● Extracted material:
###
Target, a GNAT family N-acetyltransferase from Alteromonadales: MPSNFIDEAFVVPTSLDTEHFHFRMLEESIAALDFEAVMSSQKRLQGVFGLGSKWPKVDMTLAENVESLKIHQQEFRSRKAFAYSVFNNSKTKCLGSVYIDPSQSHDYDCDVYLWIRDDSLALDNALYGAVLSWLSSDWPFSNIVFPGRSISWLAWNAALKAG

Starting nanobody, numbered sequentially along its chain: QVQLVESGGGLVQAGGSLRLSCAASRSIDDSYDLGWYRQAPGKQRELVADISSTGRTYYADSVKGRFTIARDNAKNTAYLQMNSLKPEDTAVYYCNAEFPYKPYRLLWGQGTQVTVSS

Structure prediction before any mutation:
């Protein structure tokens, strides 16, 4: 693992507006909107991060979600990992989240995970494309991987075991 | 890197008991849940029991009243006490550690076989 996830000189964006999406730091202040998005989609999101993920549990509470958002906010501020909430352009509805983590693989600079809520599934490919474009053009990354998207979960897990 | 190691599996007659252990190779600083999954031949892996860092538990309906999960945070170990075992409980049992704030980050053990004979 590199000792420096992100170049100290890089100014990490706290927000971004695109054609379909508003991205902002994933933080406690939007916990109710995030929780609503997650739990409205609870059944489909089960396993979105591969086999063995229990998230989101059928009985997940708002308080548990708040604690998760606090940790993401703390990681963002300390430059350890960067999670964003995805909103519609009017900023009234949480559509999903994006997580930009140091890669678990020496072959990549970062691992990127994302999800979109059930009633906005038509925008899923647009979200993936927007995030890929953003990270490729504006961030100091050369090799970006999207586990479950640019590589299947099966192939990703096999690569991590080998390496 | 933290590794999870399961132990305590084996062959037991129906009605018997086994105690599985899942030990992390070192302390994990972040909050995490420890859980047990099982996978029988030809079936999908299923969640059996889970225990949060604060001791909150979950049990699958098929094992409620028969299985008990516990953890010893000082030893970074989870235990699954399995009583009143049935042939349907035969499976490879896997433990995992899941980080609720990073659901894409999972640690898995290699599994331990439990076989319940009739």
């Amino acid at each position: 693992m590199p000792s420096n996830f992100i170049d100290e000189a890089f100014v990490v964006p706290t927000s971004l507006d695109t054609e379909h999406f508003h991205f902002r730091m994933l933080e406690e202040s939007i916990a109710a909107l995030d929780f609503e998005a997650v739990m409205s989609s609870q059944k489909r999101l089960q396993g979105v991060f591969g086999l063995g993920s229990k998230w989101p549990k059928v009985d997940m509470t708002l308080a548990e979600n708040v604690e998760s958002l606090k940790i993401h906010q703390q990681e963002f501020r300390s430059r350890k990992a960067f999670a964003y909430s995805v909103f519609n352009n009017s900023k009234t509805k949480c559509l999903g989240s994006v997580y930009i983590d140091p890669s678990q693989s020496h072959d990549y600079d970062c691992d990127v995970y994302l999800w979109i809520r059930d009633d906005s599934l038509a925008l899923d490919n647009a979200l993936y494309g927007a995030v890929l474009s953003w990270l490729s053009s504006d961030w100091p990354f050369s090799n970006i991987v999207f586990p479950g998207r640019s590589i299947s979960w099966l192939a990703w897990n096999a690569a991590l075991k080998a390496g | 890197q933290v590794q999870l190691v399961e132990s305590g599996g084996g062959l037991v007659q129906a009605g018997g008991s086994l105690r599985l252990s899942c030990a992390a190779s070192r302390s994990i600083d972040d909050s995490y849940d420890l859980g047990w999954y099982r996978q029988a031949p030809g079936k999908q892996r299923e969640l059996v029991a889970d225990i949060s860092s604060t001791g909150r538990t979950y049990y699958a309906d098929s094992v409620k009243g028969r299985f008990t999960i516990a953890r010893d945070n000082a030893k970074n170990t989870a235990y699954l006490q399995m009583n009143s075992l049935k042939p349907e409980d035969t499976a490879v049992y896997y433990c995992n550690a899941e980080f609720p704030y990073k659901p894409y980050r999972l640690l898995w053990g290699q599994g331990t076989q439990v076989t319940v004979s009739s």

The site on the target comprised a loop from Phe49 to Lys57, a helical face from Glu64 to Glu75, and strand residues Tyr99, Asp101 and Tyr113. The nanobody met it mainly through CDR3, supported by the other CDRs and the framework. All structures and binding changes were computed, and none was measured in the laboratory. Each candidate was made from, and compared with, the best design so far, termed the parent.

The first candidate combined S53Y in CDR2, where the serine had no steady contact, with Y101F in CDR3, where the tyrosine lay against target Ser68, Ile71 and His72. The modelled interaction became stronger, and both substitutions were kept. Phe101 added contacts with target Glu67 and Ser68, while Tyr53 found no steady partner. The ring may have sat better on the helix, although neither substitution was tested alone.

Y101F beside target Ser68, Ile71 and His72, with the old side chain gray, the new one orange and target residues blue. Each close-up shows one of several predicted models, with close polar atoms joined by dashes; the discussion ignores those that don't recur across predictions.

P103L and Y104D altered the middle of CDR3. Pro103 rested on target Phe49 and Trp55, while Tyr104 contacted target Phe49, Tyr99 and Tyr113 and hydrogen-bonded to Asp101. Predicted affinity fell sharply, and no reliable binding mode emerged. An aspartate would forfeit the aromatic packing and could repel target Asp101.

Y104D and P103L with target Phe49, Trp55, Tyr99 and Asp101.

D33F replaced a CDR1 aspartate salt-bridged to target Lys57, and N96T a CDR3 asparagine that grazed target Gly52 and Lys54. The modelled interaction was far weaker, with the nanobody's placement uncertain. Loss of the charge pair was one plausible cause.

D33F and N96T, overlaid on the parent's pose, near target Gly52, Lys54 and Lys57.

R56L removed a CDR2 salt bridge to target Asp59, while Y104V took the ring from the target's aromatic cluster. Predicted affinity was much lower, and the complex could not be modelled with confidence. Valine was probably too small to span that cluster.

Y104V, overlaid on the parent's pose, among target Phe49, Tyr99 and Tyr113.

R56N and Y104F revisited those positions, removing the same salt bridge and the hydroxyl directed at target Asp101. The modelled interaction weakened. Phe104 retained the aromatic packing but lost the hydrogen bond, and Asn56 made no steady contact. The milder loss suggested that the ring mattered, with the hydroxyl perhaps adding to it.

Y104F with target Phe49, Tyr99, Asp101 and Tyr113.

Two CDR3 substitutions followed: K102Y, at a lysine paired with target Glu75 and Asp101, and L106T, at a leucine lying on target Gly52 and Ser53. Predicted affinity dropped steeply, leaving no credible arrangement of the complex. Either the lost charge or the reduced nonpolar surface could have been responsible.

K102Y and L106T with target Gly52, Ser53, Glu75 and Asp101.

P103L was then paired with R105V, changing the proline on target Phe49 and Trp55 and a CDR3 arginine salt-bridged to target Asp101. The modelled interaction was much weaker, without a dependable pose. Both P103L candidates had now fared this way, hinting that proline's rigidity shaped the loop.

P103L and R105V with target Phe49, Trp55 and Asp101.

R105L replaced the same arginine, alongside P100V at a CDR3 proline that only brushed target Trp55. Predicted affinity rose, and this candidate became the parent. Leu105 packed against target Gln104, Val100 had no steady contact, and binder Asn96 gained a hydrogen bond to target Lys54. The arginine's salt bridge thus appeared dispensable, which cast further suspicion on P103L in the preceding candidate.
###
● Goal of the exercise: What number of lines in the data contain the word "overlaid"? Give the number and nothing else.

● Response: 2